▸ DESCRIPTION OF THE TASK:
Take nothing but the lines from the one with "T32V beside the" through the one with "Consultant: Bad, by" in the entries below, both ends kept, and return them exactly with pictures left out.

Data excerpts
■ ■ ■ ■

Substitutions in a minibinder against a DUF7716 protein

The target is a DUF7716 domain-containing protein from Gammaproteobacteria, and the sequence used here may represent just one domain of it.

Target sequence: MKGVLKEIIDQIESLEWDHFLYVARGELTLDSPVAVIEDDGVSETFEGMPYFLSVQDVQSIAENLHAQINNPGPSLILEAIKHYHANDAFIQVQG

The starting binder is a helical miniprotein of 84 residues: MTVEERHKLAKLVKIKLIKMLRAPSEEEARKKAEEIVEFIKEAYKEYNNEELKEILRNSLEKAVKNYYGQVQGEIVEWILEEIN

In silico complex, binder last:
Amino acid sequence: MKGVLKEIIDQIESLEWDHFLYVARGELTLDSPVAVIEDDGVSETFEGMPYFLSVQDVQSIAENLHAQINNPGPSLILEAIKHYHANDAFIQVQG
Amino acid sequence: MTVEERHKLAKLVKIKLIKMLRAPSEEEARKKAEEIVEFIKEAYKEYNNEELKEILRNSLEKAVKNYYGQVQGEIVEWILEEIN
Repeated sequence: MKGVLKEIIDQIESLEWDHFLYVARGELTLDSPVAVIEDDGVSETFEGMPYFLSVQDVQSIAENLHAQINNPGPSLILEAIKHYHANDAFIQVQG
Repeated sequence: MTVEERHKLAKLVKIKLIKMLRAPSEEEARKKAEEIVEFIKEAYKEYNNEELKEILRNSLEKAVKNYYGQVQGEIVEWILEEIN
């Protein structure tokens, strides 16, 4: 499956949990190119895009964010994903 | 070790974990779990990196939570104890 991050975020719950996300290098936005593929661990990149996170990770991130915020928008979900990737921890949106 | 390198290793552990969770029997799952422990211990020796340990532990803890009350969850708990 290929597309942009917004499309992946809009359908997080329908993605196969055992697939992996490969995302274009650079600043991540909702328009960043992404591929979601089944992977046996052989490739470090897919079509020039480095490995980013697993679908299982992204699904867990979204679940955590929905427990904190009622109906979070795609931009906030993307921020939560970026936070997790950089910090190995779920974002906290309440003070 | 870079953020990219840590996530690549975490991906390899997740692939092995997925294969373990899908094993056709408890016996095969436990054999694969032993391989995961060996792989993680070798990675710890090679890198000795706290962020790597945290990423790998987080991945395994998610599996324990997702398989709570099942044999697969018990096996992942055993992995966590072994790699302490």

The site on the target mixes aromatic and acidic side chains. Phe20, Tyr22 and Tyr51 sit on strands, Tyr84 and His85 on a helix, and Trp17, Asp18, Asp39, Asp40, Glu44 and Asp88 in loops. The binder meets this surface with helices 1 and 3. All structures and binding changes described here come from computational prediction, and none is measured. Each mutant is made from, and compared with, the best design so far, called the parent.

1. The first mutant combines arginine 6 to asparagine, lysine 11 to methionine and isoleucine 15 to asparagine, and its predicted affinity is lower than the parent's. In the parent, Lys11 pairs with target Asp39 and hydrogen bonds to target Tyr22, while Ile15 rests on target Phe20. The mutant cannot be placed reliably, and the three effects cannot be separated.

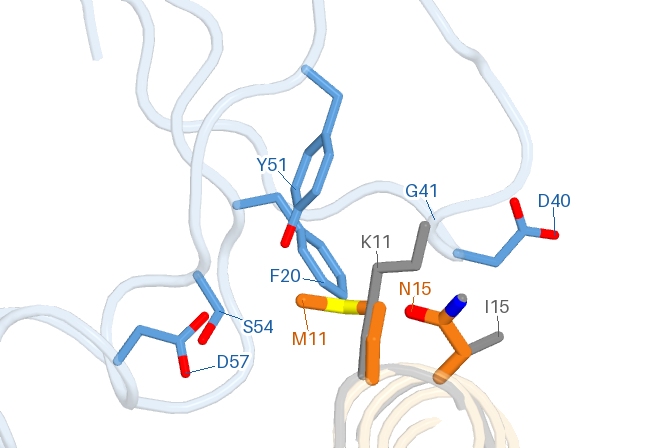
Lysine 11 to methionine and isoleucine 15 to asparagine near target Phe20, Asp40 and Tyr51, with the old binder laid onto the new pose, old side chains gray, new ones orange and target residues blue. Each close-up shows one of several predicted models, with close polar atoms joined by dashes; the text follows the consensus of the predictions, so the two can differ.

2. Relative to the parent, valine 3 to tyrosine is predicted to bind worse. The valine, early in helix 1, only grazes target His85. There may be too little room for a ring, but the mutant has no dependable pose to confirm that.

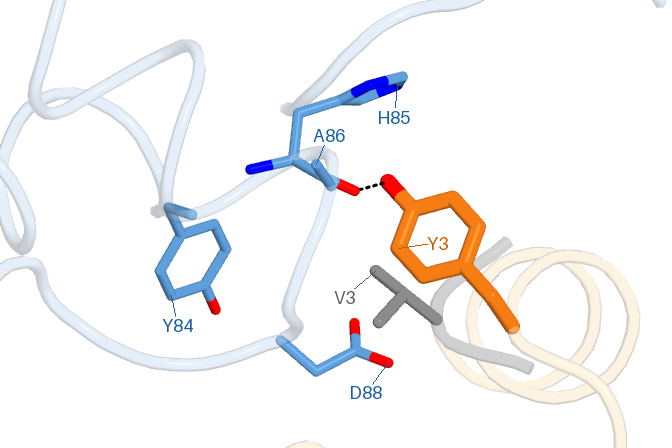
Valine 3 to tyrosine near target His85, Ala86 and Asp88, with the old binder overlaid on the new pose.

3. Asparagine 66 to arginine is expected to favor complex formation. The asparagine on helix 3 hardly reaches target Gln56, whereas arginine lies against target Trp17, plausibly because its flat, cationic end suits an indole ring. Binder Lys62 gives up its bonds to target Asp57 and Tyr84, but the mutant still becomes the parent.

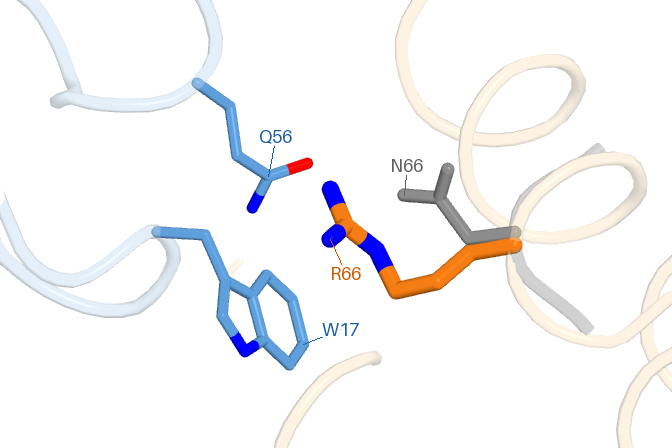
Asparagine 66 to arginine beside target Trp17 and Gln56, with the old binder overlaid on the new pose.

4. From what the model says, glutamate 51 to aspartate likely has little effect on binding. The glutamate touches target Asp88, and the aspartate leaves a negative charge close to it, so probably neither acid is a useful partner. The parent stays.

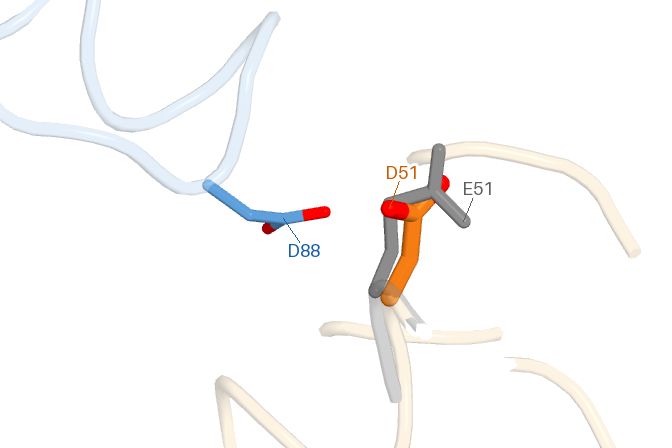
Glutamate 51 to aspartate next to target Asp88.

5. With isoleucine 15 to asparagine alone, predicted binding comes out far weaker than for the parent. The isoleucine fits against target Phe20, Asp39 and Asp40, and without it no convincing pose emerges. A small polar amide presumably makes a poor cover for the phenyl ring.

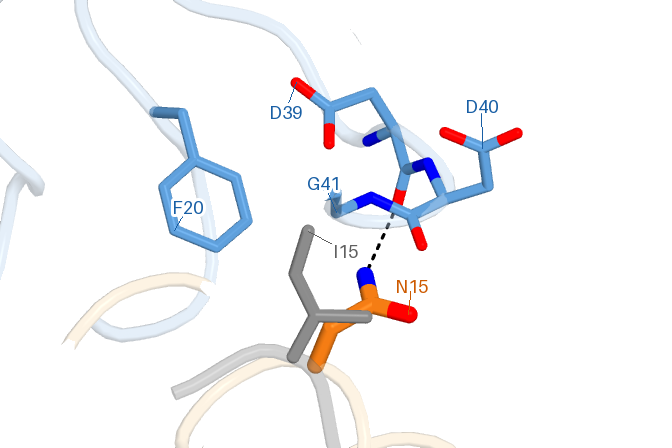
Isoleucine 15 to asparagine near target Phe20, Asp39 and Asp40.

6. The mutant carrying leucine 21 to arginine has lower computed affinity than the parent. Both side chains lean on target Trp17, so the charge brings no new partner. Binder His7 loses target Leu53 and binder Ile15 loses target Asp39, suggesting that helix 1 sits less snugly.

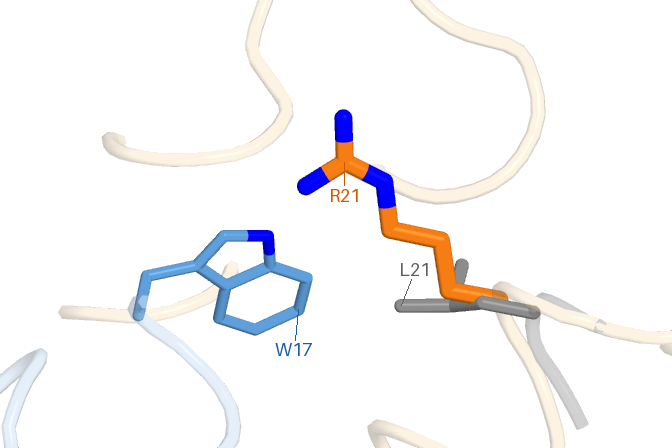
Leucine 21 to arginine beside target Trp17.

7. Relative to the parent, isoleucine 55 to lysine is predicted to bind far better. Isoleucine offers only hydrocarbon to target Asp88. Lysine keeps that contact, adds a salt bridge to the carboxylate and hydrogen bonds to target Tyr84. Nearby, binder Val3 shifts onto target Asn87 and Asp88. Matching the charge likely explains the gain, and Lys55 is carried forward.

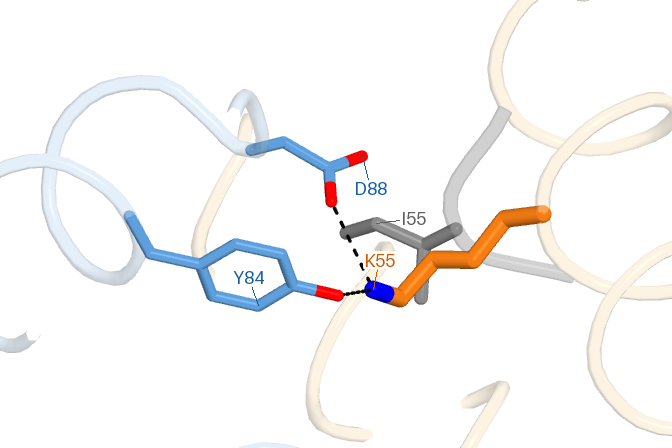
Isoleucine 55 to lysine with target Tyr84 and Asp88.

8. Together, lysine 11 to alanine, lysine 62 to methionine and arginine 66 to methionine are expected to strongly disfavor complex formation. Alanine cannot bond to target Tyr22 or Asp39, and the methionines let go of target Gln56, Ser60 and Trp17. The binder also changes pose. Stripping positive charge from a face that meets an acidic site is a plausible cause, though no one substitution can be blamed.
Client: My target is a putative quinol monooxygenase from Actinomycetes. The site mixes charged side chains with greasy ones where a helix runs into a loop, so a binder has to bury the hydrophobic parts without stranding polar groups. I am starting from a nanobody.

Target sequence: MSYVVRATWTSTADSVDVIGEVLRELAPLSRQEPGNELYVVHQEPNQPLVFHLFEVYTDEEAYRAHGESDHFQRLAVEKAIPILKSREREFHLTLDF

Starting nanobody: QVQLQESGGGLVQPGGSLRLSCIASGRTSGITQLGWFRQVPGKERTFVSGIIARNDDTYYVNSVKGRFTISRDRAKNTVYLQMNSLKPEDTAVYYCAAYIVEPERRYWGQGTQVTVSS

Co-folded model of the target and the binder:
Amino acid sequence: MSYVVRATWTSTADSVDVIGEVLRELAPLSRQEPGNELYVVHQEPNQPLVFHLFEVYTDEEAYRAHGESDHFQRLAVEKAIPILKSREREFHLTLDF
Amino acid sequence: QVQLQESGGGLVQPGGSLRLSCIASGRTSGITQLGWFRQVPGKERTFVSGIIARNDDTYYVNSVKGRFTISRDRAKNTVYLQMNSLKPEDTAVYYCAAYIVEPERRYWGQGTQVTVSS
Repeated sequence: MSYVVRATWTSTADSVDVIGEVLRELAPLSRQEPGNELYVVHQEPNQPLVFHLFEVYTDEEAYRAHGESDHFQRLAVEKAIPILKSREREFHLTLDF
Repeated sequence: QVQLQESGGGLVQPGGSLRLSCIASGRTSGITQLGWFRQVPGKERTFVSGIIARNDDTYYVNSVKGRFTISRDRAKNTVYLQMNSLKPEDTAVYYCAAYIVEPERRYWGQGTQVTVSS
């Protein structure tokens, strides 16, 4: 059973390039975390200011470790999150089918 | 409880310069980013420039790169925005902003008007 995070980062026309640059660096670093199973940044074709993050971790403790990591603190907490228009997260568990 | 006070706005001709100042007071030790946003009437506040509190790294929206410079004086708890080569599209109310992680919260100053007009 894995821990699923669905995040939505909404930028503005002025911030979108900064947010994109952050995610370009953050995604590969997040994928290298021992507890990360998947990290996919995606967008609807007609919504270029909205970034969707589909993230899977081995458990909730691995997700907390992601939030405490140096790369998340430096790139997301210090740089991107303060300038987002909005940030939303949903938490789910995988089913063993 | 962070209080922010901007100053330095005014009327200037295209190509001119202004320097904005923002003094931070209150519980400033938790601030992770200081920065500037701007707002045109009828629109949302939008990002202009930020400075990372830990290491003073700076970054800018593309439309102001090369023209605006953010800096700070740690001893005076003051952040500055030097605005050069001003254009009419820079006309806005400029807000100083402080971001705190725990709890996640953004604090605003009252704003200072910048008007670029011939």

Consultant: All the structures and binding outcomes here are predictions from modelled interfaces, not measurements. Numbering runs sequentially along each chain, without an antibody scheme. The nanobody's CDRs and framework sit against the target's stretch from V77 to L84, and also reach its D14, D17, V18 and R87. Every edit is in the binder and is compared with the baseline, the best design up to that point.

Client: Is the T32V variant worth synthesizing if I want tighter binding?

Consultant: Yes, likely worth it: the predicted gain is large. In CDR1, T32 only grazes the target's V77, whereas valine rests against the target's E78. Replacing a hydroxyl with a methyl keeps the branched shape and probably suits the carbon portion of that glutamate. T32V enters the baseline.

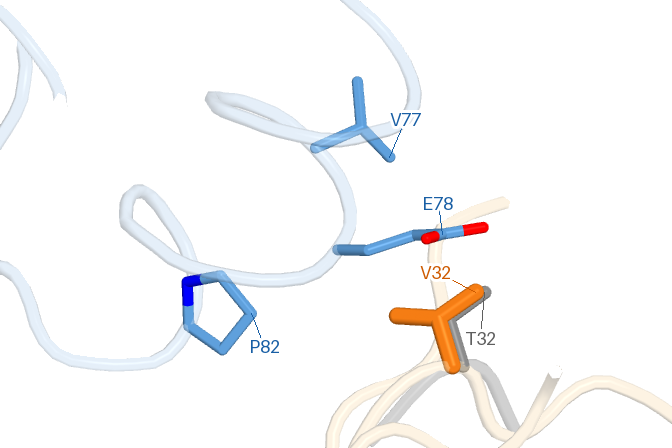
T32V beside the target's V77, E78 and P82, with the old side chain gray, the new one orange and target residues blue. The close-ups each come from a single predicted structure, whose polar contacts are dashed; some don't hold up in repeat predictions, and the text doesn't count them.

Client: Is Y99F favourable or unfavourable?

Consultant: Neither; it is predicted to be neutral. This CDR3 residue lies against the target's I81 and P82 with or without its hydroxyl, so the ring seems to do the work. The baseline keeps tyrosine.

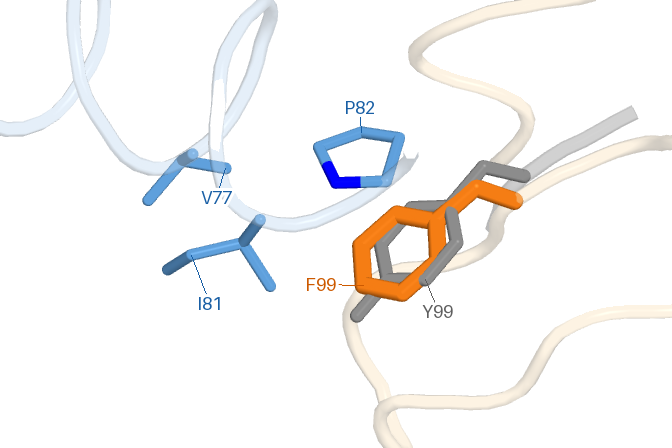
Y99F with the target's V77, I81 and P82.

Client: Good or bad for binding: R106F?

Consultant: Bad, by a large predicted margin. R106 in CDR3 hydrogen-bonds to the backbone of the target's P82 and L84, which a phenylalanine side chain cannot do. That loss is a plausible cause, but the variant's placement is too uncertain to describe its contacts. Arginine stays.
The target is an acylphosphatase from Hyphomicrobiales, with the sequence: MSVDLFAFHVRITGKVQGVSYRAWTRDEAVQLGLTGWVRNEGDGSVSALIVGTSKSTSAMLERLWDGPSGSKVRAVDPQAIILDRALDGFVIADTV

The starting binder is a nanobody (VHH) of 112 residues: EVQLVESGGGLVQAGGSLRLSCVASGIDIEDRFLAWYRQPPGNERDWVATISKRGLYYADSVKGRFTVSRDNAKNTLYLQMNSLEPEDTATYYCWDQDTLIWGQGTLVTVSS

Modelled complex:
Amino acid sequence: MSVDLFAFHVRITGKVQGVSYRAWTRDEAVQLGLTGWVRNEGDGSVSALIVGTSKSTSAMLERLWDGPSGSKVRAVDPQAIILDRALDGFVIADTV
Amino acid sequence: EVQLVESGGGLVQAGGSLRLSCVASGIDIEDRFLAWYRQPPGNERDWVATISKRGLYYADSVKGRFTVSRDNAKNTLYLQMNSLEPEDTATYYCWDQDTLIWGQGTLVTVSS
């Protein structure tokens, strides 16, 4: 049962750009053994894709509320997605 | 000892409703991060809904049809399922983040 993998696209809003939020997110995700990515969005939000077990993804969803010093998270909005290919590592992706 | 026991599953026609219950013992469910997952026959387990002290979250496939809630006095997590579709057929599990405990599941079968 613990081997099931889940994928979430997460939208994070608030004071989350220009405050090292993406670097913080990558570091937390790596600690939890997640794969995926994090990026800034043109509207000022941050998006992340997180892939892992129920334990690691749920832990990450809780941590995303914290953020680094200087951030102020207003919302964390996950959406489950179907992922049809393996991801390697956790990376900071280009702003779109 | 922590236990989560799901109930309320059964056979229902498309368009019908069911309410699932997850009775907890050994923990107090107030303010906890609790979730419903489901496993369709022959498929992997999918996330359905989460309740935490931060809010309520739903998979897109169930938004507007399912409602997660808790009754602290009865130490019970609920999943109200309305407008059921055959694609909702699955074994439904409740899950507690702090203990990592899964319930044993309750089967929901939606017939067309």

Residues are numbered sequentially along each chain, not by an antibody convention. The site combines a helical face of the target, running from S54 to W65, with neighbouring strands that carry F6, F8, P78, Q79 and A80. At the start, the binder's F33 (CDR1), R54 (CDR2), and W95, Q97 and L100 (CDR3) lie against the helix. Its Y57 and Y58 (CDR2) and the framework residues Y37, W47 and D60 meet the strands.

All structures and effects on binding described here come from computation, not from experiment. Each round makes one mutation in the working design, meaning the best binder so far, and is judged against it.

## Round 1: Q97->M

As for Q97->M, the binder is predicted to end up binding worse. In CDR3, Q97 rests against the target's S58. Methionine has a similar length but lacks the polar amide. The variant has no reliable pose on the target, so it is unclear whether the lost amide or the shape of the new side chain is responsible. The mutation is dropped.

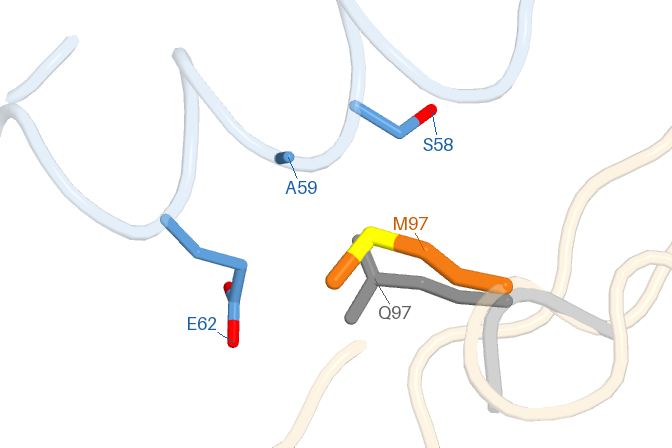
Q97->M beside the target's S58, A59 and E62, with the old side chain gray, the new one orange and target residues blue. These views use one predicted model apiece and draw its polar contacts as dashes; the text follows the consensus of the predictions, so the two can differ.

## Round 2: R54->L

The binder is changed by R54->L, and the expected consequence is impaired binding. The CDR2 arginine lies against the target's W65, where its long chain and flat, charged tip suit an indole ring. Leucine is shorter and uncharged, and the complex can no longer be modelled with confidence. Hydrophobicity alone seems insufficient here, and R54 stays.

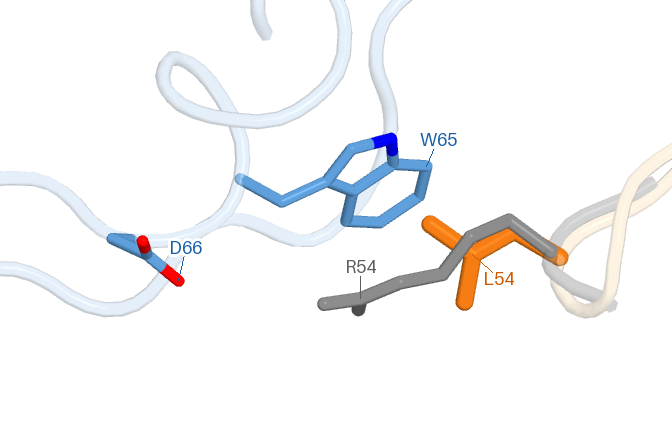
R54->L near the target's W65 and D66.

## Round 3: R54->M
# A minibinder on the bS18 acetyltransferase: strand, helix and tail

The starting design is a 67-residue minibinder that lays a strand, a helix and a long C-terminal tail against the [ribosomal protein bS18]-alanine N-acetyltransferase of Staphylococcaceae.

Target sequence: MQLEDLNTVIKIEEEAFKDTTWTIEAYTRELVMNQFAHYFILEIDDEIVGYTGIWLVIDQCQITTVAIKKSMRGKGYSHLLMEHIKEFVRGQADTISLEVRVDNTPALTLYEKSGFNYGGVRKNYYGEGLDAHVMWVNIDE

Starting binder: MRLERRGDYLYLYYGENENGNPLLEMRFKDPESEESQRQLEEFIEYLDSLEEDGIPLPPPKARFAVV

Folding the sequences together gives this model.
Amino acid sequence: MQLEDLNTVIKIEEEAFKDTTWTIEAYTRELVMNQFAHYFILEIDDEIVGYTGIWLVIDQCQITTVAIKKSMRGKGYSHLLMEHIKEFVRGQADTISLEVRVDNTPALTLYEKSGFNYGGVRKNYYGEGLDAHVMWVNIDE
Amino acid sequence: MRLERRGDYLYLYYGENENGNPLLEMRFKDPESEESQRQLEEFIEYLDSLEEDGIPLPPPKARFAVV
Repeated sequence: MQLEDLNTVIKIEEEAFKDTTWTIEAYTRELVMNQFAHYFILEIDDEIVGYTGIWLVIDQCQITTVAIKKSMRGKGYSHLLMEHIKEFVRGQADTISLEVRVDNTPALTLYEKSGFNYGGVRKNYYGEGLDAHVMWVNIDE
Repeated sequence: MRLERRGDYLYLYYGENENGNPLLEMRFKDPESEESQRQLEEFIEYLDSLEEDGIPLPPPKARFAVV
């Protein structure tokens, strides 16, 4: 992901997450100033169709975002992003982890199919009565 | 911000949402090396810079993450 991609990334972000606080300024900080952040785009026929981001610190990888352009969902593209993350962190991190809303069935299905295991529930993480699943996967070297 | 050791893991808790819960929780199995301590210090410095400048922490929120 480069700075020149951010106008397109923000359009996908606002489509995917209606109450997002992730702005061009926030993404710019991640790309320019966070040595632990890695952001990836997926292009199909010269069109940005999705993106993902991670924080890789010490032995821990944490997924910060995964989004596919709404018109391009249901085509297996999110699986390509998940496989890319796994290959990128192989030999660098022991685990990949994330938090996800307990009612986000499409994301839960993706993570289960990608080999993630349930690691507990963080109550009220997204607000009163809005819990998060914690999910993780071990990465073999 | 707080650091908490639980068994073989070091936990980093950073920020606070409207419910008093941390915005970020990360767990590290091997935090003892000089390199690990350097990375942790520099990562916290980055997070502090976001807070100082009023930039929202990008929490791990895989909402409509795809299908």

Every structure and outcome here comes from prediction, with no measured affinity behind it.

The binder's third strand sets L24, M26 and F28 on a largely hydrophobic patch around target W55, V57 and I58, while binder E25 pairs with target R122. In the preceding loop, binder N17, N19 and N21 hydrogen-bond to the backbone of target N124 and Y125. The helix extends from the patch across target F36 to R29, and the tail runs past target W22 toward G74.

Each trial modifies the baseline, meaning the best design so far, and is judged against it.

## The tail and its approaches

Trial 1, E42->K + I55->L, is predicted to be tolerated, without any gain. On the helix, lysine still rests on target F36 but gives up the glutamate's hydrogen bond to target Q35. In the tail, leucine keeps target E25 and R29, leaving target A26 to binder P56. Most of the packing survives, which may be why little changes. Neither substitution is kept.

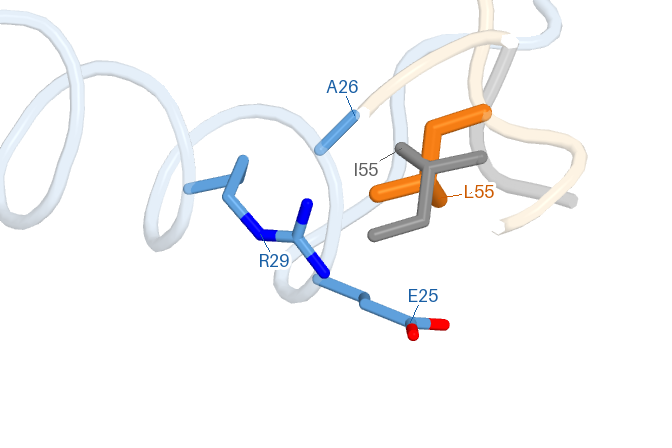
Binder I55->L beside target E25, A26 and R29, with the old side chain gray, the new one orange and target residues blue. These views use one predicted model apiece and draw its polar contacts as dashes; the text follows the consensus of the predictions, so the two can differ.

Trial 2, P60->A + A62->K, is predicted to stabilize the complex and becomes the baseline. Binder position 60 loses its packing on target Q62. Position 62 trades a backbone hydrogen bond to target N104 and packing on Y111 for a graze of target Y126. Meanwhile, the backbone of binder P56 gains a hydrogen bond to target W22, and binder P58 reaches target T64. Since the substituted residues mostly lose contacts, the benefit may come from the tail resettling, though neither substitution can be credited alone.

■ ■ ■ ■

▸ EXPECTED OUTPUT:
T32V beside the target's V77, E78 and P82, with the old side chain gray, the new one orange and target residues blue. The close-ups each come from a single predicted structure, whose polar contacts are dashed; some don't hold up in repeat predictions, and the text doesn't count them.

Client: Is Y99F favourable or unfavourable?

Consultant: Neither; it is predicted to be neutral. This CDR3 residue lies against the target's I81 and P82 with or without its hydroxyl, so the ring seems to do the work. The baseline keeps tyrosine.

Y99F with the target's V77, I81 and P82.

Client: Good or bad for binding: R106F?

Consultant: Bad, by a large predicted margin. R106 in CDR3 hydrogen-bonds to the backbone of the target's P82 and L84, which a phenylalanine side chain cannot do. That loss is a plausible cause, but the variant's placement is too uncertain to describe its contacts. Arginine stays.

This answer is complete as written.